Перед глазами Достоевского по духовенству равнялось и светское общество. «Я был в Духов день в русской церкви, — пишет он в июне 1875 года жене из Эмса. — Народу много, больше, чем я ожидал, но всё Бог знает кто. Дамы жеманничают, садятся на стульях и падают в обмороки. При мне в церкви три упали в обморок (от ладану и от духоты будто бы), а небось на бале пропляшет всю ночь или такой наворотит обед, что и двум мужикам было бы в сытость» (29, кн. 2: 36). «Теперь иной даже молится и в церковь ходит, а в бессмертие своей души не верит» (24: 50), — записывает он в «Дневнике писателя» в 1876 году. Вспомним почти такие же слова Тихона Задонского о ложных христианах, которые «Бога не знают, хотя… молятся Ему и в церковь ходят» [318]. Тут дело, конечно, не в заимствовании. Одно и то же явление ужасало и архиерея XVIII века, и Достоевского.

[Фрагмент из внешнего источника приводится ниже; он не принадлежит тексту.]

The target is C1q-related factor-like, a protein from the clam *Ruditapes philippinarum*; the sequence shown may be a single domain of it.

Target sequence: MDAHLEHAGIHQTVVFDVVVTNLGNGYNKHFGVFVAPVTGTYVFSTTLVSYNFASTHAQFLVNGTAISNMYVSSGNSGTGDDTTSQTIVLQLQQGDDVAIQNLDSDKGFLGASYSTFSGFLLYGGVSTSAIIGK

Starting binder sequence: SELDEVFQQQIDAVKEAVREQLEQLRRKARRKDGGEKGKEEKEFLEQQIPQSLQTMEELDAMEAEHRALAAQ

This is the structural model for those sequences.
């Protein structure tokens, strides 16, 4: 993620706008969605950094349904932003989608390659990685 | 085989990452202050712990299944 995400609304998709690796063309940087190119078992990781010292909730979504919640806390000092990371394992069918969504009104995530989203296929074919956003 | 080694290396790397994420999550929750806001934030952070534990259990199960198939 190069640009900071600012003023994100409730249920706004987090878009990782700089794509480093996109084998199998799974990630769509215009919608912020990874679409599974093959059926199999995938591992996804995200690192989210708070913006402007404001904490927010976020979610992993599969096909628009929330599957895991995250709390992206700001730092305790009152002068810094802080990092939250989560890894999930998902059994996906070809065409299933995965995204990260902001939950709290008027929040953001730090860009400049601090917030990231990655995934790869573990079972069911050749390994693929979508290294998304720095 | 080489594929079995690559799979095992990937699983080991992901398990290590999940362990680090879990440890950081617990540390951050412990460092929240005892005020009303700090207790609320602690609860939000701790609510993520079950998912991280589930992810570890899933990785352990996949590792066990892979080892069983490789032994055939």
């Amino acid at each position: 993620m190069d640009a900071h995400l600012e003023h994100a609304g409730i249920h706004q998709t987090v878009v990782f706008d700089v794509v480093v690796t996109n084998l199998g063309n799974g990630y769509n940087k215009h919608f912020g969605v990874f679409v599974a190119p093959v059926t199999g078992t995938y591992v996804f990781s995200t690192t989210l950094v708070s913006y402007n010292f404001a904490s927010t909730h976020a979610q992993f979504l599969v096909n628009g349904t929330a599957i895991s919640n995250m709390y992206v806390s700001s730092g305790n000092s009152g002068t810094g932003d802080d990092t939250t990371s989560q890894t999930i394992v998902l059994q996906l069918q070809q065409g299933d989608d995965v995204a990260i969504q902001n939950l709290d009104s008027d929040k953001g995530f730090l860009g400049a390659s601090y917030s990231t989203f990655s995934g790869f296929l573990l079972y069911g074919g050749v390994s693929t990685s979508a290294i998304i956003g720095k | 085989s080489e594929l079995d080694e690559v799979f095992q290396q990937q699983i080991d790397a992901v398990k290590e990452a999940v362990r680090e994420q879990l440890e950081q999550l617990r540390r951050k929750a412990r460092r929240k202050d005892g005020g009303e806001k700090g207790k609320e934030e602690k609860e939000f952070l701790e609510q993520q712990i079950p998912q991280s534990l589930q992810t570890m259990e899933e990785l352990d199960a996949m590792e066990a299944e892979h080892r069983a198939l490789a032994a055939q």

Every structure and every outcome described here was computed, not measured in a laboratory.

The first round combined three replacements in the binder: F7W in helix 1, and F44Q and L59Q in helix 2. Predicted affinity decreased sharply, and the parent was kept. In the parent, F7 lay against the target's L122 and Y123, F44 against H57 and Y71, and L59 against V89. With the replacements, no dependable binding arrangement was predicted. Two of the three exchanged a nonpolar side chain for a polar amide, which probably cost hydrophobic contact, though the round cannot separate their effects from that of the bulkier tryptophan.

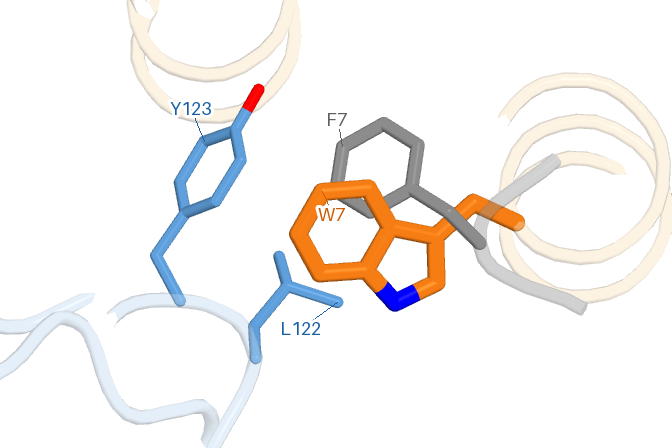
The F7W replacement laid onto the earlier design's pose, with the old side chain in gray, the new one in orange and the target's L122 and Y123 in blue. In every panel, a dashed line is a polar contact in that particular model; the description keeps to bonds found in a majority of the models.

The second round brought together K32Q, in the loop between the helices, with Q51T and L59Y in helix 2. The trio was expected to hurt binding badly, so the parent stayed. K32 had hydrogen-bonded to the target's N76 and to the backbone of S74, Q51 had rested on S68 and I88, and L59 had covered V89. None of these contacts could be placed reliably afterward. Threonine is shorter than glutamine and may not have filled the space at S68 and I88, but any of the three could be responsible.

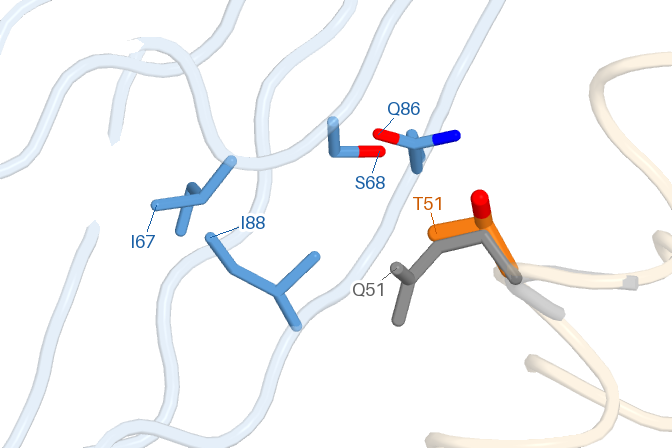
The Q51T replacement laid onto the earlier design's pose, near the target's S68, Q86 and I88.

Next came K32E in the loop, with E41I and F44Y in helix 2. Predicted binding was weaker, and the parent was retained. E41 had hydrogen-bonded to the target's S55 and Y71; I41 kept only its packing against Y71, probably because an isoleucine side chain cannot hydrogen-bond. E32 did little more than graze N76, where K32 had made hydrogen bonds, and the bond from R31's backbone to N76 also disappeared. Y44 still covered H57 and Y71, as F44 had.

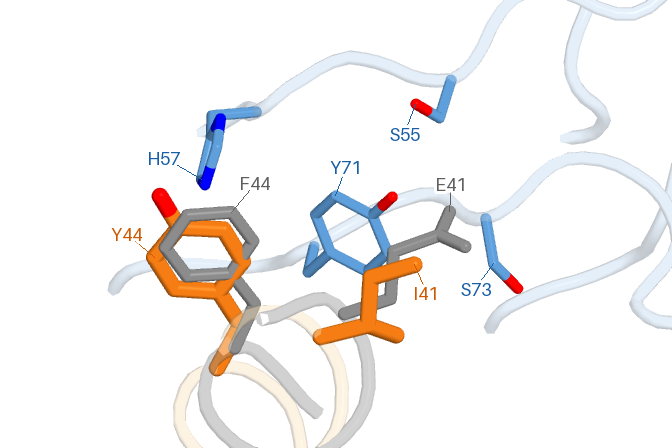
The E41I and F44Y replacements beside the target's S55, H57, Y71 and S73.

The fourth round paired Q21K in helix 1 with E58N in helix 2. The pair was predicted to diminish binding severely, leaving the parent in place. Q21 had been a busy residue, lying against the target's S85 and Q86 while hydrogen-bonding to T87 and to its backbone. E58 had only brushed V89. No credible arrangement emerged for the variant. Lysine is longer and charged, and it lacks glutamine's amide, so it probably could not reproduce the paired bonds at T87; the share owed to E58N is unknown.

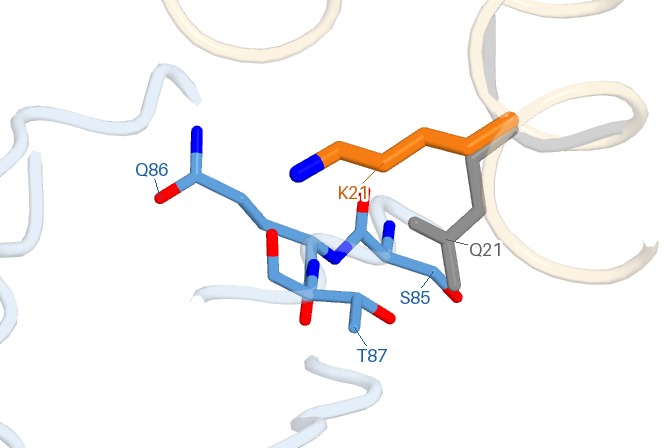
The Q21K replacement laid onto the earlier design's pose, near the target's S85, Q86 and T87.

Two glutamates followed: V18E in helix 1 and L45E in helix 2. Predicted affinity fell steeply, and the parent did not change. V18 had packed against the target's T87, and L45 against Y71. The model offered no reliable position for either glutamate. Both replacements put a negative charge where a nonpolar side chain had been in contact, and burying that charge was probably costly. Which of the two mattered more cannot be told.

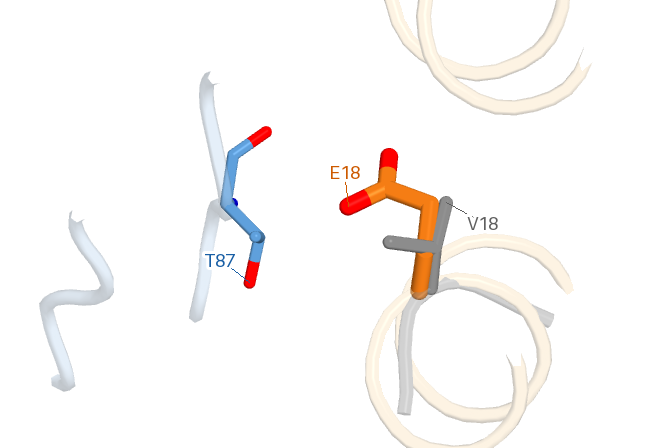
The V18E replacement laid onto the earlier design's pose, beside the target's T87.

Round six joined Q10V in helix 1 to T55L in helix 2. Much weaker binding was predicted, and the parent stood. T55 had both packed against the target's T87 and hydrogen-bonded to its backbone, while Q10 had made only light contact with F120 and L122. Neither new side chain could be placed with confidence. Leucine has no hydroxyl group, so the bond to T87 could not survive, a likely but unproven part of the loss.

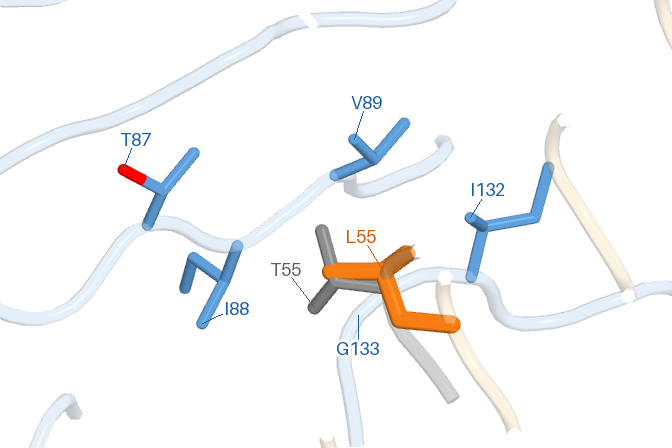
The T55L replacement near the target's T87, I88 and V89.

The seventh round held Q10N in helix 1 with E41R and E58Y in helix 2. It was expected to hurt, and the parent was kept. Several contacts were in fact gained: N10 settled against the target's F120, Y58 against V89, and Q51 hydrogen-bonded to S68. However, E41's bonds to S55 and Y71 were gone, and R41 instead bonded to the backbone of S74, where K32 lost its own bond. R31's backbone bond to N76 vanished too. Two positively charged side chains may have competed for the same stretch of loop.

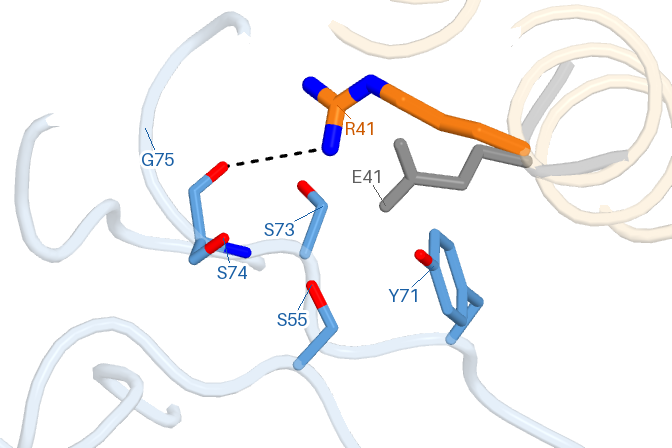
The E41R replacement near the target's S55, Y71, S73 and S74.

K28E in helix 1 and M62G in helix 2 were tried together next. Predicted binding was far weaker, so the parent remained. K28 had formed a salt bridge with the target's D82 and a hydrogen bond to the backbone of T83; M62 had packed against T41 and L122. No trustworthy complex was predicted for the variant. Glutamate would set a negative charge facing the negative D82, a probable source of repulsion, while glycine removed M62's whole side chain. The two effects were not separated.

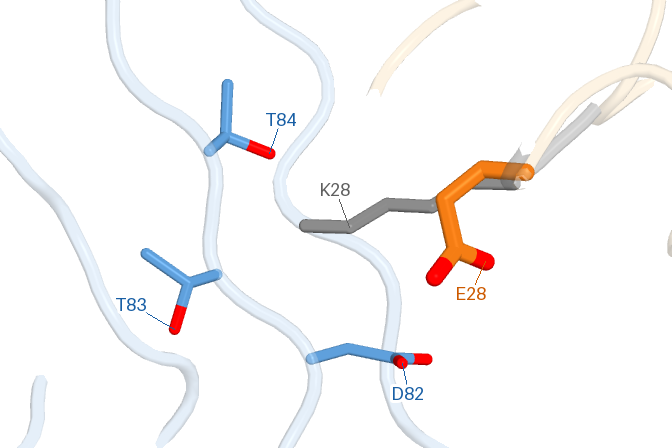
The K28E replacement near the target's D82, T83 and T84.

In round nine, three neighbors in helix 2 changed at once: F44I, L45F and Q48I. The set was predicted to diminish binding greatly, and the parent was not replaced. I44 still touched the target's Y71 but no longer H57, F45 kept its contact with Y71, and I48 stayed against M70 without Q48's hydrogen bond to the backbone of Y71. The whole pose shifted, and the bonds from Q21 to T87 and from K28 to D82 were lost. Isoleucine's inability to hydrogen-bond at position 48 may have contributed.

В «Подростке» мы читаем, как Версилов — после попытки сначала убийства, а затем самоубийства, после всех своих гадостей с Ламбертом и после выздоровления — снова, как сказано в романе, воскрес, решил говеть, не говевши тридцать лет, начал поститься, два дня прекрасно говорил о религии, но вдруг все кончил, что–то ему не понравилось, и он признался: «Друзья мои, я очень люблю Бога, но — я к этому не способен» (13:447). «В тот же день, — повествует Аркадий, — за обедом уже подали ростбиф» (Там же). Так версиловским или ставрогинским ростбифом, их плотоядностью, кончались их попытки вылезти из болота и победить двойника. О двойнике Версилова прямо говорит Аркадий: «Настоящего сумасшествия я не допускаю… но «двойника» допускаю несомненно» (13:445–446). Тем и «гениальна», по выражению Достоевского, идея двойника, что через нее яснее всего виден XIX век, умирание христианской цивилизации. Двойник побеждал.

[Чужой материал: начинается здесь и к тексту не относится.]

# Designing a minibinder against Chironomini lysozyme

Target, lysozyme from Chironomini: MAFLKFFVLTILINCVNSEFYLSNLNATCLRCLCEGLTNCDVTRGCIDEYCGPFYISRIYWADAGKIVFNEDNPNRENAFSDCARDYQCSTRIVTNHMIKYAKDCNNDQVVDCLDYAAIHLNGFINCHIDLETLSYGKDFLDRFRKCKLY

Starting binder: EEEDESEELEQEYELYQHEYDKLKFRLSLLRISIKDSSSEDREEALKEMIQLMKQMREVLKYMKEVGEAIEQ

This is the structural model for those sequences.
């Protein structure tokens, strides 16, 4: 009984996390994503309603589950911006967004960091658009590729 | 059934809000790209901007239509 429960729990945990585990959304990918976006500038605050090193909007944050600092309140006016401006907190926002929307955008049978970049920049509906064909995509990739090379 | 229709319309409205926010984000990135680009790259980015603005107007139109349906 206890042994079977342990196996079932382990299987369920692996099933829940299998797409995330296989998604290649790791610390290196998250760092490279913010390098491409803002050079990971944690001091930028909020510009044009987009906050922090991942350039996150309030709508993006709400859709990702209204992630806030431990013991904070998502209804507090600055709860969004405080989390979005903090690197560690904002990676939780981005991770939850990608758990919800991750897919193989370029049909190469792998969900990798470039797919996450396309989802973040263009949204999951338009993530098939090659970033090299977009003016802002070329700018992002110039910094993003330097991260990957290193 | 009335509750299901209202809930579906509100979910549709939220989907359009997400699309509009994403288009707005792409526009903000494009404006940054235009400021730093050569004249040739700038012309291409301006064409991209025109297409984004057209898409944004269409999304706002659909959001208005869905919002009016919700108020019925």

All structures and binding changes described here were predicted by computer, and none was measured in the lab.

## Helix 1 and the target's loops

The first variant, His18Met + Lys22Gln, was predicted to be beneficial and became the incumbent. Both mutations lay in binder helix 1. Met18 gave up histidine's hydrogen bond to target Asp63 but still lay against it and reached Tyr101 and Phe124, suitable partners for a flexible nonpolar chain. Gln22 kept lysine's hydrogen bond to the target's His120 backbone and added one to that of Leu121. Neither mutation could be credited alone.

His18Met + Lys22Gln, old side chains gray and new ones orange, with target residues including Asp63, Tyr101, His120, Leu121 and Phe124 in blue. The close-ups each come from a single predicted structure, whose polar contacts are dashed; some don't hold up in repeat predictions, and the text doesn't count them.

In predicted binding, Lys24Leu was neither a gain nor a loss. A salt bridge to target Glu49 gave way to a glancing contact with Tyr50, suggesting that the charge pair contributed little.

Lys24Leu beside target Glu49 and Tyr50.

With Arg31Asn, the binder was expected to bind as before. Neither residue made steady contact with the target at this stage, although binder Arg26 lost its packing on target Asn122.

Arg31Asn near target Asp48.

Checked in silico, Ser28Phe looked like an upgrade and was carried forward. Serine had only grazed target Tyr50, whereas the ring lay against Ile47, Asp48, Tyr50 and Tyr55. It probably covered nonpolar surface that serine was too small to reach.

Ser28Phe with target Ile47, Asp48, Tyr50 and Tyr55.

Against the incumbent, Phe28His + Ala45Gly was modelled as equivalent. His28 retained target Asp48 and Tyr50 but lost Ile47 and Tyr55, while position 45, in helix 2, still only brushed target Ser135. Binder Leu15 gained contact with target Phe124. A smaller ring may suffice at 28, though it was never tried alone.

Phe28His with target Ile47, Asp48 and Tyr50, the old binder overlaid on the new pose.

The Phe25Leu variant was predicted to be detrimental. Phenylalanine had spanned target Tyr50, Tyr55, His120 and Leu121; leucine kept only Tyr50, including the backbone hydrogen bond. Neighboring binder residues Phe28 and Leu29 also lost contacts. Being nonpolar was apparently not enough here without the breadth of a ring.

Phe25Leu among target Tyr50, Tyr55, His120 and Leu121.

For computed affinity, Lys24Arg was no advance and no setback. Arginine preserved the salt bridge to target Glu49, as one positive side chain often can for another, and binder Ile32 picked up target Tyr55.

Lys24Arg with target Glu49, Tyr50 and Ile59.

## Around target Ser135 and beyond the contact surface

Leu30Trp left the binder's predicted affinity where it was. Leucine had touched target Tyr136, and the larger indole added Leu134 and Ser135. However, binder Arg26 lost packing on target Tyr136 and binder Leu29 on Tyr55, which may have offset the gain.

В «Подростке» же есть упоминание об игуменье Митрофании (в миру баронесса Розен), процесс которой за подделку векселей и завещания шел в 1874 году. Ограда Церкви все больше заполнялась людьми, по выражению Тихона Задонского, «беззаконно живущими». Их бытовой атеизм имеет в Церкви определенное название — обмирщение. В Церковь как Царство, по слову Христову, «не от этого мира» [319]врывается стихия мира, «лежащего во зле» [320]. Если подвиг сохраняется, то только внешний — то есть вне любви. Подмена истинной Церкви — церковью ложной, обмирщенной и есть главная идея «Поэмы о великом инквизиторе».

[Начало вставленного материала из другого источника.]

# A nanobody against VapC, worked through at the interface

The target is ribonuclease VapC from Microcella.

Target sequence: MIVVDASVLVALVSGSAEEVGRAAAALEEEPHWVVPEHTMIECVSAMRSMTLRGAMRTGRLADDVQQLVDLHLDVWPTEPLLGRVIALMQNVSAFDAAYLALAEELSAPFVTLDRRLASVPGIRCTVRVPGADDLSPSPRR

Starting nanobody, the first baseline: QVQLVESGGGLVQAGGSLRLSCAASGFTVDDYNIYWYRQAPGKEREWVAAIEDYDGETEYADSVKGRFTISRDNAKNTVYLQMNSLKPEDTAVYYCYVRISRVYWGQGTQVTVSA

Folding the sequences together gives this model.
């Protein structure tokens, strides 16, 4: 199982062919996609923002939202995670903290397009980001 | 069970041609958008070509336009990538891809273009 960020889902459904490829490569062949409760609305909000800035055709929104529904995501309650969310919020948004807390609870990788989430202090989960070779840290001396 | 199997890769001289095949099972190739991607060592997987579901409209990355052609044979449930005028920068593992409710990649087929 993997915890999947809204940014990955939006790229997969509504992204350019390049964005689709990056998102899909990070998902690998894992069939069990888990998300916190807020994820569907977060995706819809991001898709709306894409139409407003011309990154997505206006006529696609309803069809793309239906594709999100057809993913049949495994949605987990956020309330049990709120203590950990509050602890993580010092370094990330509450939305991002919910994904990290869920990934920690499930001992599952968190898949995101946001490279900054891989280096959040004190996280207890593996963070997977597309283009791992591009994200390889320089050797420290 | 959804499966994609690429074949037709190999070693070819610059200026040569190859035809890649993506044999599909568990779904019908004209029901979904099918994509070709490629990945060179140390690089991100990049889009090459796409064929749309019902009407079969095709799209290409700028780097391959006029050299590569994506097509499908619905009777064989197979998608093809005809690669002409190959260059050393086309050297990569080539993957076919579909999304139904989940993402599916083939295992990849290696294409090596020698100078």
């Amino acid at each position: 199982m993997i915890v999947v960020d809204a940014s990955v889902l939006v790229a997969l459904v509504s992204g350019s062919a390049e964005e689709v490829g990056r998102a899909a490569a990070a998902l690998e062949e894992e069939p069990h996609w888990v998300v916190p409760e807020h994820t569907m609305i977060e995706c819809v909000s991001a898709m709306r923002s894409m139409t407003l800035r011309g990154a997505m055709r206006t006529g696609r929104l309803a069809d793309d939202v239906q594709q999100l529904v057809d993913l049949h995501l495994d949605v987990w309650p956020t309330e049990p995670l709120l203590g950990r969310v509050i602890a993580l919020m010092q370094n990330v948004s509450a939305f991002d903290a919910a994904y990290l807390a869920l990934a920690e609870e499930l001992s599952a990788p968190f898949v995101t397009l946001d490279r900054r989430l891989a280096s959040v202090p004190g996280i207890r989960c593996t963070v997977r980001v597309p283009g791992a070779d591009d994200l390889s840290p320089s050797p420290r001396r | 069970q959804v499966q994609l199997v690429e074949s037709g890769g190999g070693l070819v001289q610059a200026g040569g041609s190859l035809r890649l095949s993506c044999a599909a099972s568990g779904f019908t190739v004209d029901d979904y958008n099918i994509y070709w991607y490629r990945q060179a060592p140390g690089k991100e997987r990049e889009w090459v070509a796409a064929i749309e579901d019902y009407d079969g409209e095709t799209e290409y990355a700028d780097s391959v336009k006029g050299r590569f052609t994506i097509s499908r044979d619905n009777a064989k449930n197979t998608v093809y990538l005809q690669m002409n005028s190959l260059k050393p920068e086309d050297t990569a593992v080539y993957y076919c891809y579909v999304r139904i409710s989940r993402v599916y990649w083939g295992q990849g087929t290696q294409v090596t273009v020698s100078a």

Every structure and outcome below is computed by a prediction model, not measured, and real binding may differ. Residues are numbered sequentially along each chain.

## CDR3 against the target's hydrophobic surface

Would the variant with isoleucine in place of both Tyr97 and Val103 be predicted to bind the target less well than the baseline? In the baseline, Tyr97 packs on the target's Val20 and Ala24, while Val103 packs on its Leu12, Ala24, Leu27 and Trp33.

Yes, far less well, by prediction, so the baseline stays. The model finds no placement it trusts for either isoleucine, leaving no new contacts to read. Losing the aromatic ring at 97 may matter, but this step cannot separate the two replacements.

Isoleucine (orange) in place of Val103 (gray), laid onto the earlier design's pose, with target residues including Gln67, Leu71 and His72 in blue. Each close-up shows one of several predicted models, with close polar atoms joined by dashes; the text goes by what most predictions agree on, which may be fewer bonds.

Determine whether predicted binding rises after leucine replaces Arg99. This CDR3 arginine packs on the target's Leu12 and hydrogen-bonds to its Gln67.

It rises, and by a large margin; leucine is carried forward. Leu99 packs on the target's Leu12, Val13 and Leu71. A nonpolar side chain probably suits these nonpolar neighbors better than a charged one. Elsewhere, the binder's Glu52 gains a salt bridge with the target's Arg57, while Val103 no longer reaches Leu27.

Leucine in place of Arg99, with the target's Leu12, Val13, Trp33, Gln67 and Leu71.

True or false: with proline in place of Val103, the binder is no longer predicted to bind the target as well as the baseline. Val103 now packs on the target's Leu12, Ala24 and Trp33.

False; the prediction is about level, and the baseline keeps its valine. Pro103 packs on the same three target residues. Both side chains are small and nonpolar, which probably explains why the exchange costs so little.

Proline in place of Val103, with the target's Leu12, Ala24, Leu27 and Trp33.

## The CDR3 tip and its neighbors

По Достоевскому, «кардинал великий инквизитор» сажает Христа, пришедшего вторично на землю в «рабьем зраке» [321], в темницу, а по мнению одного искренно верующего и в Бога и в Церковь средневекового монаха, он бы Его и распял вторично. Тут открывается еще одна религиозная параллель мышлению Достоевского: Савонарола. В его проповеди 1495 года есть такие слова: «Я говорю тебе: если бы теперь Христос явился вторично, Он был бы распят опять» [322].